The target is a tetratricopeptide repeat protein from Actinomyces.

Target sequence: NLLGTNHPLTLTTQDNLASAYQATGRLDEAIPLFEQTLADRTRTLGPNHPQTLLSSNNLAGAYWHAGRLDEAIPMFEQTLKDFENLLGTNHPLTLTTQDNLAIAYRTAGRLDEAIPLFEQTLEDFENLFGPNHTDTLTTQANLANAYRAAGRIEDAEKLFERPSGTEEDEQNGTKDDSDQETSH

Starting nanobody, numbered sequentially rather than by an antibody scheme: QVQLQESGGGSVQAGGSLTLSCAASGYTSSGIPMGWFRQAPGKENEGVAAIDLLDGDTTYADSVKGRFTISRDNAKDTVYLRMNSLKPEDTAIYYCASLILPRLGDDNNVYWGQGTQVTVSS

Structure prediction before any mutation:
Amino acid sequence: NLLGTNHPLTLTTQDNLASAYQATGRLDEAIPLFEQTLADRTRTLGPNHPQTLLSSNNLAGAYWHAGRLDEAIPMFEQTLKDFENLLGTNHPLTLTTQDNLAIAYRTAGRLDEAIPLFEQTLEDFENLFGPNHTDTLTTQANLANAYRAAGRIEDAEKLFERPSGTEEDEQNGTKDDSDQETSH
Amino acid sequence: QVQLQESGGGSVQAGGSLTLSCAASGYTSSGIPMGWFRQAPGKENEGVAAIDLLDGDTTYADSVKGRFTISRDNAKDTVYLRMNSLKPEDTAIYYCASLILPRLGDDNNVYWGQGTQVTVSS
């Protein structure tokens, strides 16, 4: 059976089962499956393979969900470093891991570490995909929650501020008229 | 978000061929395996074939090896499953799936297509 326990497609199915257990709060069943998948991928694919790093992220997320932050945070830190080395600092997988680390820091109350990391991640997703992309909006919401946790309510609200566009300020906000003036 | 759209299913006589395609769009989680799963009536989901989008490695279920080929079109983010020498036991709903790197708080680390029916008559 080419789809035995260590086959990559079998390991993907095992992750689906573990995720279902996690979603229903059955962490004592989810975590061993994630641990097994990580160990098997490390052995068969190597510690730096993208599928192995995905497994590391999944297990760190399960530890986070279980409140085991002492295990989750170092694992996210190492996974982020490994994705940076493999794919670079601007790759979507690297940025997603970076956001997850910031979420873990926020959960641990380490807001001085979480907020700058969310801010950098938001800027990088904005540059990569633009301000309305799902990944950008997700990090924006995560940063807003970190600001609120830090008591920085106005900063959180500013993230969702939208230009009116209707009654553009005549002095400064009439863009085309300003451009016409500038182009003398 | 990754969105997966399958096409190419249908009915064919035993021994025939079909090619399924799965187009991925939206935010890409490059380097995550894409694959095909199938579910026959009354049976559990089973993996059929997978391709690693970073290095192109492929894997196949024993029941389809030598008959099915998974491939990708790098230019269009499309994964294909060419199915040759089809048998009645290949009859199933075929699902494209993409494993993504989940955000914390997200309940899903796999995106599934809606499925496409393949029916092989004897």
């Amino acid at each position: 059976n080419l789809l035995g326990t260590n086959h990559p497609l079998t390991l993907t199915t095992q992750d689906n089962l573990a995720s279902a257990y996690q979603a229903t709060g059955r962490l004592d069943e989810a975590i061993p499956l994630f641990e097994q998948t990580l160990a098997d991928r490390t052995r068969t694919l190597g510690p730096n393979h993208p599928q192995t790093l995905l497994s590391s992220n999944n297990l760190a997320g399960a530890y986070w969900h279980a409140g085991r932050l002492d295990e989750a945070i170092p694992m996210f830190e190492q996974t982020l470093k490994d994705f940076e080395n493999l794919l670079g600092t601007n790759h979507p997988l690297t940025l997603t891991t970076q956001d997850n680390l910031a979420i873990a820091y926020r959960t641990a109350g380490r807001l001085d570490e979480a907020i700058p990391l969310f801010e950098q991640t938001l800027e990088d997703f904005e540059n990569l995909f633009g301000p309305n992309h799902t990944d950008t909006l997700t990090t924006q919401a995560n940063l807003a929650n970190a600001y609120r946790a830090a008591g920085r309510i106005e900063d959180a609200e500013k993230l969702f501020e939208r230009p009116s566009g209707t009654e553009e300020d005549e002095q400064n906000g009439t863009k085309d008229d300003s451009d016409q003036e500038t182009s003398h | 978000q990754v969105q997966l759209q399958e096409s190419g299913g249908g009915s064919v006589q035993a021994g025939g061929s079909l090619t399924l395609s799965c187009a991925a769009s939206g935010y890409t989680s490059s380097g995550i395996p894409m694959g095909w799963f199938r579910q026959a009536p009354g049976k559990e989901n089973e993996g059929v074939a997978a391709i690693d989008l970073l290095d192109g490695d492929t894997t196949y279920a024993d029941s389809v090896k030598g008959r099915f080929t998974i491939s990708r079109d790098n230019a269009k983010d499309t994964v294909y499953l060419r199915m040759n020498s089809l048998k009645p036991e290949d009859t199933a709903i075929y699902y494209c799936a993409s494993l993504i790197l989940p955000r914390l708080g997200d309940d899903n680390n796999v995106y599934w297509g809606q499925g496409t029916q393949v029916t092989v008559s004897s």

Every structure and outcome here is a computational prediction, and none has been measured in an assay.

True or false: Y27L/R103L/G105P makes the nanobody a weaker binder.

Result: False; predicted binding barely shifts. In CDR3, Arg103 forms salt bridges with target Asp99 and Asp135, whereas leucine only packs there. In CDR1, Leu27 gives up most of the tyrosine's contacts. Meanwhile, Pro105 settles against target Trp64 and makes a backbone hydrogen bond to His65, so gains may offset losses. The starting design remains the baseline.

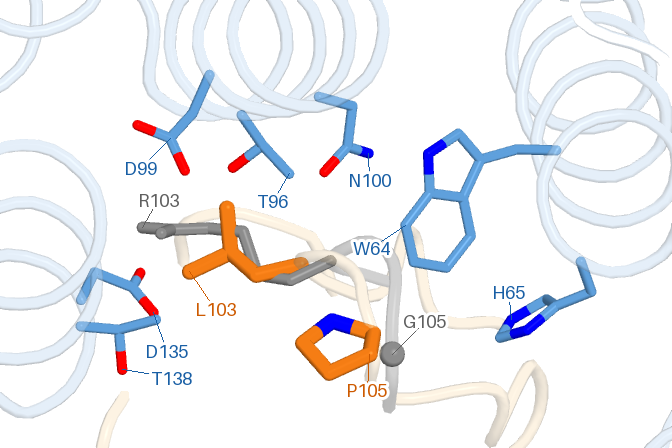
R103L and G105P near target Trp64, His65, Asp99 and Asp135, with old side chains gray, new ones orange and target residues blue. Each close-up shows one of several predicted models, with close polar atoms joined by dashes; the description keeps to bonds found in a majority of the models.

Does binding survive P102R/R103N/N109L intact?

★ ★ ★ ★

> **PROBLEM STATEMENT**
Starting with the line that contains "R103L and G105P", write out each line through the end of the listing, exactly as it appears, and include nothing else.

> **ANSWER BELOW**
R103L and G105P near target Trp64, His65, Asp99 and Asp135, with old side chains gray, new ones orange and target residues blue. Each close-up shows one of several predicted models, with close polar atoms joined by dashes; the description keeps to bonds found in a majority of the models.

Does binding survive P102R/R103N/N109L intact?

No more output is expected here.